Source data:
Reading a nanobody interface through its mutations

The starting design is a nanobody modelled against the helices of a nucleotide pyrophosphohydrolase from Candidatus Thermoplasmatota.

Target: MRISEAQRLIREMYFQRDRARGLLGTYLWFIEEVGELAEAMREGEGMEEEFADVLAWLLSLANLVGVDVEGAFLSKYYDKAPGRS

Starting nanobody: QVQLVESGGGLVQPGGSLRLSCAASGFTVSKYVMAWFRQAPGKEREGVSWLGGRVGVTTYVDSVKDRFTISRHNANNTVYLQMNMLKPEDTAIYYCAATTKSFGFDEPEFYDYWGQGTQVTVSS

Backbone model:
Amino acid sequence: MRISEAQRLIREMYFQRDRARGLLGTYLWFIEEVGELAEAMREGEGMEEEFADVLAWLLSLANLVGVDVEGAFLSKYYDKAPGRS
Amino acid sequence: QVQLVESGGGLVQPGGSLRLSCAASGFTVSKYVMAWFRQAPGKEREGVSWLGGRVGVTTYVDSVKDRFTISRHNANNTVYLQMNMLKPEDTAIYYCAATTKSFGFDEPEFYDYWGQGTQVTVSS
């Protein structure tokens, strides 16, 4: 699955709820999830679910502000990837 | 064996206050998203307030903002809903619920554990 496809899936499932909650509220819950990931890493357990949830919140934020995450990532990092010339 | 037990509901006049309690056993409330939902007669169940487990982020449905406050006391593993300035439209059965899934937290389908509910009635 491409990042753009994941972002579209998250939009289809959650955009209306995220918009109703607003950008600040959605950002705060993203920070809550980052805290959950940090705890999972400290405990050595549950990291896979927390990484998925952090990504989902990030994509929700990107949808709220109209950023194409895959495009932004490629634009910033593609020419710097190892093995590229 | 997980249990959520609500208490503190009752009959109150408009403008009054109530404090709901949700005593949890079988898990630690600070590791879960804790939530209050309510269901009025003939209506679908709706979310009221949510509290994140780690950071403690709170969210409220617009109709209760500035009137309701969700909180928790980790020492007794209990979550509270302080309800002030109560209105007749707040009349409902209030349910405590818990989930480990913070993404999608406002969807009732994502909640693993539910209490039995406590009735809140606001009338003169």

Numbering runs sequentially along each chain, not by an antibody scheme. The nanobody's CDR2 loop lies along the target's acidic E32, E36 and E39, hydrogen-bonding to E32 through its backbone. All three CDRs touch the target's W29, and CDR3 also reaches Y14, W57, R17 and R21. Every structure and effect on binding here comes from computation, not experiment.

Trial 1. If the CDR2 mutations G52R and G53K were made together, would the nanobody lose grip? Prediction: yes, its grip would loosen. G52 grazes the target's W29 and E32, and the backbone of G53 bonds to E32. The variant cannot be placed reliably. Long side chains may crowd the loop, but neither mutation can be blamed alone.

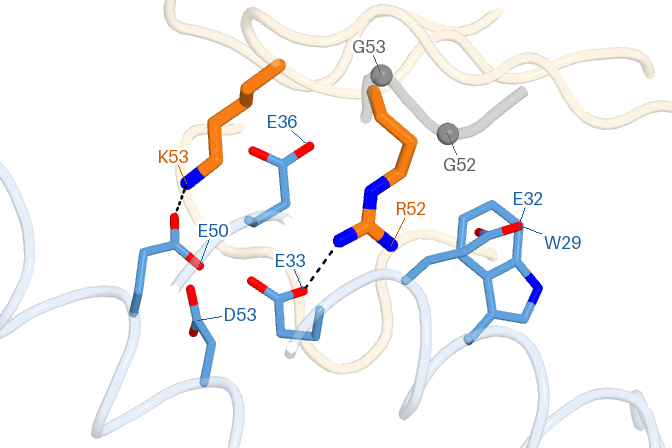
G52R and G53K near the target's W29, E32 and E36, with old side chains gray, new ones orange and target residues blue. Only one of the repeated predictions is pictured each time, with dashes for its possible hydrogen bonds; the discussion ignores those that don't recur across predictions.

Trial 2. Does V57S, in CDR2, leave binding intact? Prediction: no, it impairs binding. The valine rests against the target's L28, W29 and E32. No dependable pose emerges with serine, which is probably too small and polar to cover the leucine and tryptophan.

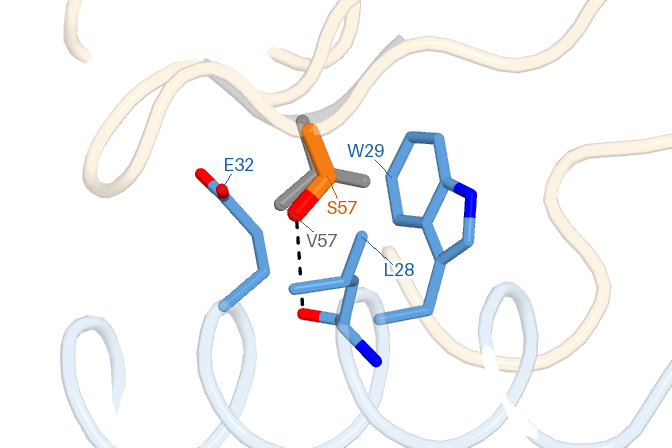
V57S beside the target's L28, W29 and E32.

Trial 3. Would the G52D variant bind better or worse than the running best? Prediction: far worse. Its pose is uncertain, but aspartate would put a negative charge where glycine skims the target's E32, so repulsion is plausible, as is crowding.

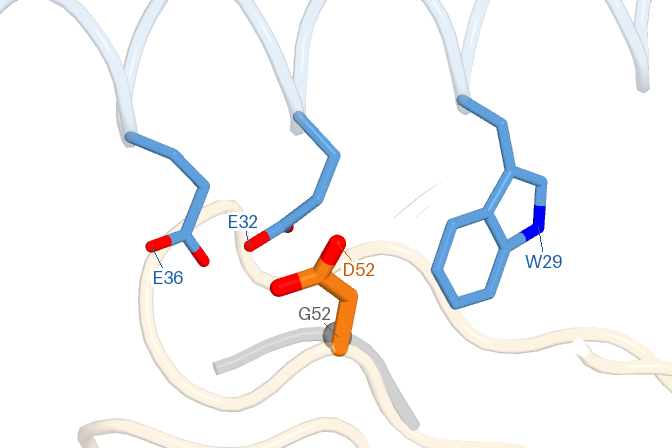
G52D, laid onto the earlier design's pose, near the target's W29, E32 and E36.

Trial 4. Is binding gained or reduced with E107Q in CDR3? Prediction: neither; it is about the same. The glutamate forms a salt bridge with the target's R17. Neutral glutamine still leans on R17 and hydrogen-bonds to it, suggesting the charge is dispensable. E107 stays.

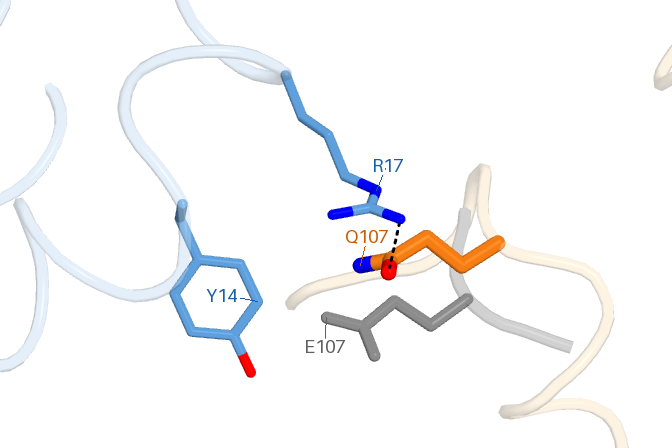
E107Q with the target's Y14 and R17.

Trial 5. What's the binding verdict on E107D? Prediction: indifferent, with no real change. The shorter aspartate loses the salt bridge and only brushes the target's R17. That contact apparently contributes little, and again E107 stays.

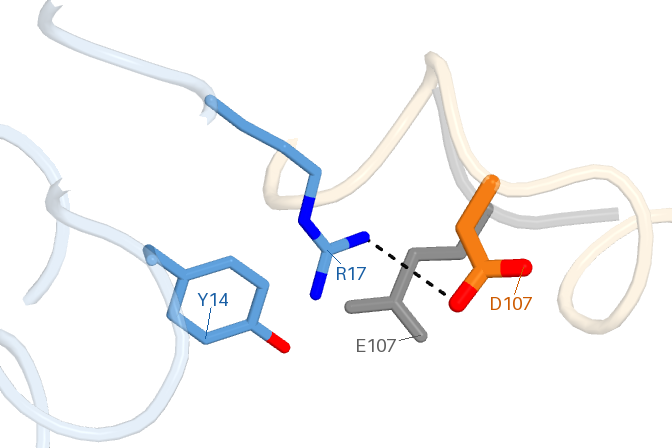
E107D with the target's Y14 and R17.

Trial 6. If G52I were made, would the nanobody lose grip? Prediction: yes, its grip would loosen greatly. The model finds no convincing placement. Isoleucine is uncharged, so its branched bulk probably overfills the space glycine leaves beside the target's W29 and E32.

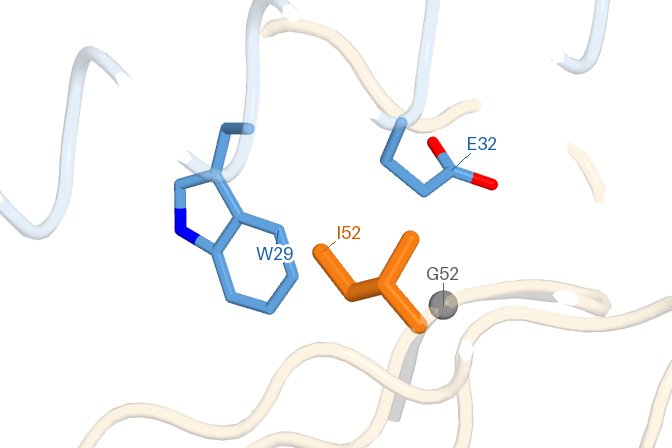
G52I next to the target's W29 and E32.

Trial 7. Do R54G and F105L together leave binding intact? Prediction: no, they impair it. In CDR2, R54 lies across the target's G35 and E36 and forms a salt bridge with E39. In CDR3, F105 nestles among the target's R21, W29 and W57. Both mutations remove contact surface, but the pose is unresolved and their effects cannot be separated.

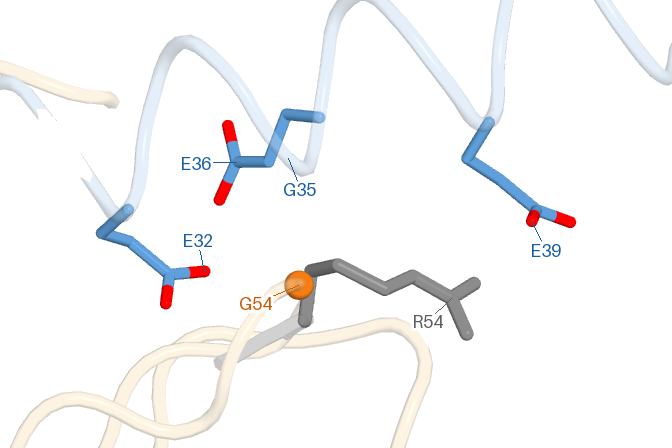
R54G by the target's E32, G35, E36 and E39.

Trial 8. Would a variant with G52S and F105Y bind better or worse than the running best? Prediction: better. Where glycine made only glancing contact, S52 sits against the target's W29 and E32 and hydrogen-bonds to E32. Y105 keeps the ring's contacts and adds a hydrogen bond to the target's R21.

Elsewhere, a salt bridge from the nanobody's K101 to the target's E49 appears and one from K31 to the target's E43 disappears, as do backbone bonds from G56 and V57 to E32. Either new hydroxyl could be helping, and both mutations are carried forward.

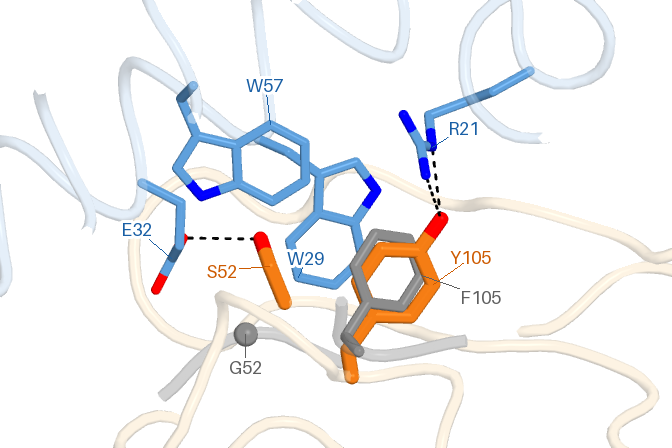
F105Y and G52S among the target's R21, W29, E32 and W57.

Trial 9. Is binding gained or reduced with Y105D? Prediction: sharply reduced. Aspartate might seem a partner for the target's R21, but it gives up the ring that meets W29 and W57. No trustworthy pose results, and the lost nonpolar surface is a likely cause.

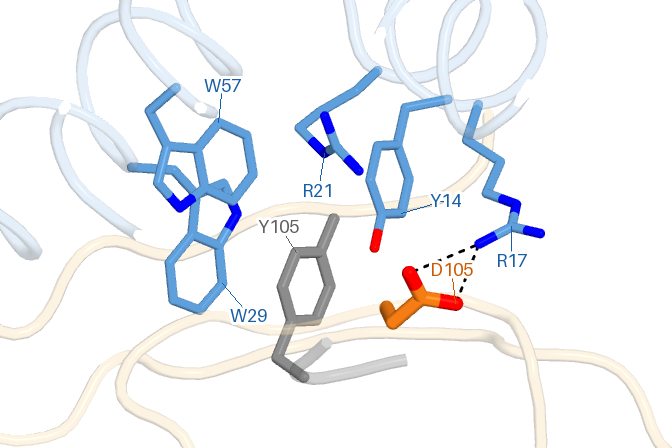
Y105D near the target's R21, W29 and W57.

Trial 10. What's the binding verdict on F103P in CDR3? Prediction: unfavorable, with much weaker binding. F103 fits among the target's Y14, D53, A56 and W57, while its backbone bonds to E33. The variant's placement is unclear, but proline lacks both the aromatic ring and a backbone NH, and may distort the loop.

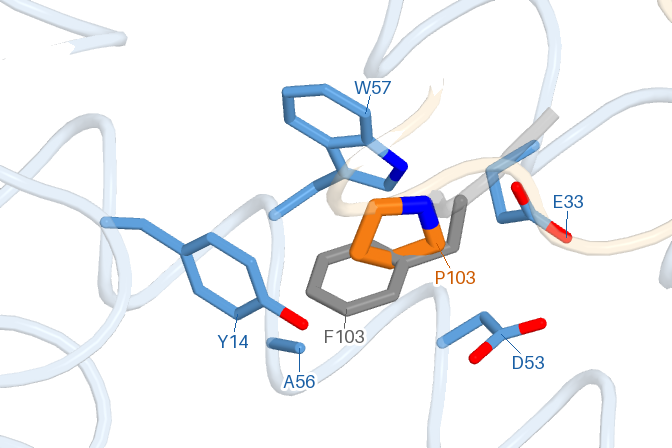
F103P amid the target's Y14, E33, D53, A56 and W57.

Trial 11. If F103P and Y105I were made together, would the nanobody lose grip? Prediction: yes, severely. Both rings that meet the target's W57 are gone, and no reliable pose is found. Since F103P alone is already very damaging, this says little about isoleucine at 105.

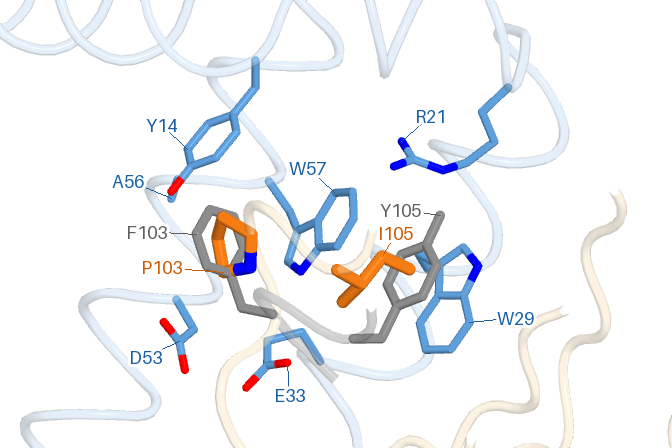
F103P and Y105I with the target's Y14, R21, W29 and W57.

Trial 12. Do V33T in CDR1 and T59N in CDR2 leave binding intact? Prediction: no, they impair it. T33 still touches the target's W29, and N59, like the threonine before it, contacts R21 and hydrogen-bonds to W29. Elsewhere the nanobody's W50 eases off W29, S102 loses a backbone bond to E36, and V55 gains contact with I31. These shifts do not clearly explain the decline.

## Task requirements
Though the entries above contain pictures, none should be copied; reproduce only the lines between the one holding "G52R and G53K near" and the one holding "Trial 3. Would", inclusive, exactly as written.

## Result of the exercise
G52R and G53K near the target's W29, E32 and E36, with old side chains gray, new ones orange and target residues blue. Only one of the repeated predictions is pictured each time, with dashes for its possible hydrogen bonds; the discussion ignores those that don't recur across predictions.

Trial 2. Does V57S, in CDR2, leave binding intact? Prediction: no, it impairs binding. The valine rests against the target's L28, W29 and E32. No dependable pose emerges with serine, which is probably too small and polar to cover the leucine and tryptophan.

V57S beside the target's L28, W29 and E32.

Trial 3. Would the G52D variant bind better or worse than the running best? Prediction: far worse. Its pose is uncertain, but aspartate would put a negative charge where glycine skims the target's E32, so repulsion is plausible, as is crowding.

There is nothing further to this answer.